The nation’s oldest Catholic university has initiated a wide range of sweeping reforms in an effort to address racial inequities both on and off campus.
Dr. John J. DeGioia, president of Georgetown University, has called for the creation of an African American studies department and major as well as three new bold initiatives that will include a center for researching racial injustice, a recruitment effort to hire more faculty of color, and the recruitment of a new senior officer to oversee these ambitious initiatives.
“This is the moment to find within each of ourselves, and within our community, the sources of our moral imaginations to determine how we can contribute to responding to this urgent moment in our nation,” DeGioia told dozens of students, faculty and staff who gathered on campus late last week for a planned speech.
Like many predominantly White colleges and universities across the country, Georgetown has long been criticized for its lack of diversity, particularly among its faculty.
And though the university now has a handful of prominent African-American faculty like Dr. Michael Eric Dyson, it wasn’t until the early 1980s that the university’s main campus tenured its first Black faculty member.
DeGioia, who is a seasoned administrator and alumnus of the Jesuit university founded in 1789, has made diversity a central part of his presidential legacy over the last few years. The first lay person to lead the historic institution, he has sanctioned a number of dramatic changes aimed at making the university located in the tony Washington, D.C. neighborhood of Georgetown much more inclusive for students of color.

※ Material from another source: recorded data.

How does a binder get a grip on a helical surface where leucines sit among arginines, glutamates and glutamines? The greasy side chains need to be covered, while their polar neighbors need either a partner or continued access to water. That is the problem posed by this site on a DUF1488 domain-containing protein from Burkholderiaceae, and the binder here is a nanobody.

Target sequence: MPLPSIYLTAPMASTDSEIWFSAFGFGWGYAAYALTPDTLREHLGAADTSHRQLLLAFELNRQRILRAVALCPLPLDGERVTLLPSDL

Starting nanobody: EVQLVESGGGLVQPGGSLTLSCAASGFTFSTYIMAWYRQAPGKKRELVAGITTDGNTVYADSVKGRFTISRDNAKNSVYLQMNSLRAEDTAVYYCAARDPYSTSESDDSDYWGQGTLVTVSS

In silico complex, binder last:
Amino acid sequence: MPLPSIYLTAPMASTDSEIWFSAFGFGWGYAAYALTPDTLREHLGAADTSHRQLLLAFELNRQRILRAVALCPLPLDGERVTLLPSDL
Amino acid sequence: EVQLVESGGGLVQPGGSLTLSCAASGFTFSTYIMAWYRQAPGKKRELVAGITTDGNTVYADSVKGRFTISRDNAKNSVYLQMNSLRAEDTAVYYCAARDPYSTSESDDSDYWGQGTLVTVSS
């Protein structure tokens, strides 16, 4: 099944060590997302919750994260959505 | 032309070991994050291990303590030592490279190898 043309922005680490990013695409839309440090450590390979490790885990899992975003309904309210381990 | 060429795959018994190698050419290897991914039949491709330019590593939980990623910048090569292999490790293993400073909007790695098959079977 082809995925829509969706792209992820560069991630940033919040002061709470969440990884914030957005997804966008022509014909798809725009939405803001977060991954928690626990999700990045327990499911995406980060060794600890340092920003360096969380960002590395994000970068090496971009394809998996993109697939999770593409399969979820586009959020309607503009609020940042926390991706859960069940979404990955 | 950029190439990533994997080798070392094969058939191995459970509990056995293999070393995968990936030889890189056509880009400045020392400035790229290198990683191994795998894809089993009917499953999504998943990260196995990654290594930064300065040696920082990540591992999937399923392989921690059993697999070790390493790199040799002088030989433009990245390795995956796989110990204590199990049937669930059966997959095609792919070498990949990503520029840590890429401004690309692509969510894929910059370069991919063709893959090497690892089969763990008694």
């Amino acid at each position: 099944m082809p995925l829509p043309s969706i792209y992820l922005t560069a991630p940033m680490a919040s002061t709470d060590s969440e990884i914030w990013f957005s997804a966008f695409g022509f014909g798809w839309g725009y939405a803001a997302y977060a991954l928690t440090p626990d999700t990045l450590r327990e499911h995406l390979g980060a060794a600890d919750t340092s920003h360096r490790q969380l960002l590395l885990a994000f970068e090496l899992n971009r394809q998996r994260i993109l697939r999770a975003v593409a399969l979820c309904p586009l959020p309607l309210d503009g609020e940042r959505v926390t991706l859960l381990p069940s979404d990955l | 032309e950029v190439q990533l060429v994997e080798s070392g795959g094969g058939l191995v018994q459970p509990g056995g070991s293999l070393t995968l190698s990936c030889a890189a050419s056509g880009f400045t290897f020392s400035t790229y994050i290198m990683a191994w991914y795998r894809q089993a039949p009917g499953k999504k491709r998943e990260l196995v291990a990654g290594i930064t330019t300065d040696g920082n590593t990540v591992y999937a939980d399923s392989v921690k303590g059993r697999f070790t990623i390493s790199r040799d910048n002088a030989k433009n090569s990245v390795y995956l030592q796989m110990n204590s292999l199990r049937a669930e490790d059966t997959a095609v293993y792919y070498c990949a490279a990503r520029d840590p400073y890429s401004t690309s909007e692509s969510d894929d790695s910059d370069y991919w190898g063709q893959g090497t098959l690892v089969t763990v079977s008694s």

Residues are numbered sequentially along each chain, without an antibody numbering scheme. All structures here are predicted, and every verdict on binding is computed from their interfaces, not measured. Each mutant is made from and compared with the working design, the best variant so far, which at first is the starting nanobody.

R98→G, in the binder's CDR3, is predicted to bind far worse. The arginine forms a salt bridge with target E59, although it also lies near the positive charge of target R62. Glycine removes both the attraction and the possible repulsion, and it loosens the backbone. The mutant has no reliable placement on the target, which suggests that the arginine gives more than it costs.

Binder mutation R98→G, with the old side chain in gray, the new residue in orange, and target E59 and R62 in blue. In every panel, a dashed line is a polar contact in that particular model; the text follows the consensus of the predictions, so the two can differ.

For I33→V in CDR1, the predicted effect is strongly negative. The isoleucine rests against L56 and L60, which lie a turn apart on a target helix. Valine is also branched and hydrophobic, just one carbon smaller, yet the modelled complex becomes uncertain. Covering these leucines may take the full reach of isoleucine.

Last month, DeGioia accepted the recommendation of a campus-established committee called the Working Group on Slavery, Memory, and Reconciliation and agreed to strip the names of two past presidents—Fr. Thomas Mulledy and Fr. William McSherry—from university halls. Both Mulledy and McSherry were responsible for the sale of about 272 slaves during the 1800s. The buildings were renamed Freedom Hall and Remembrance Hall.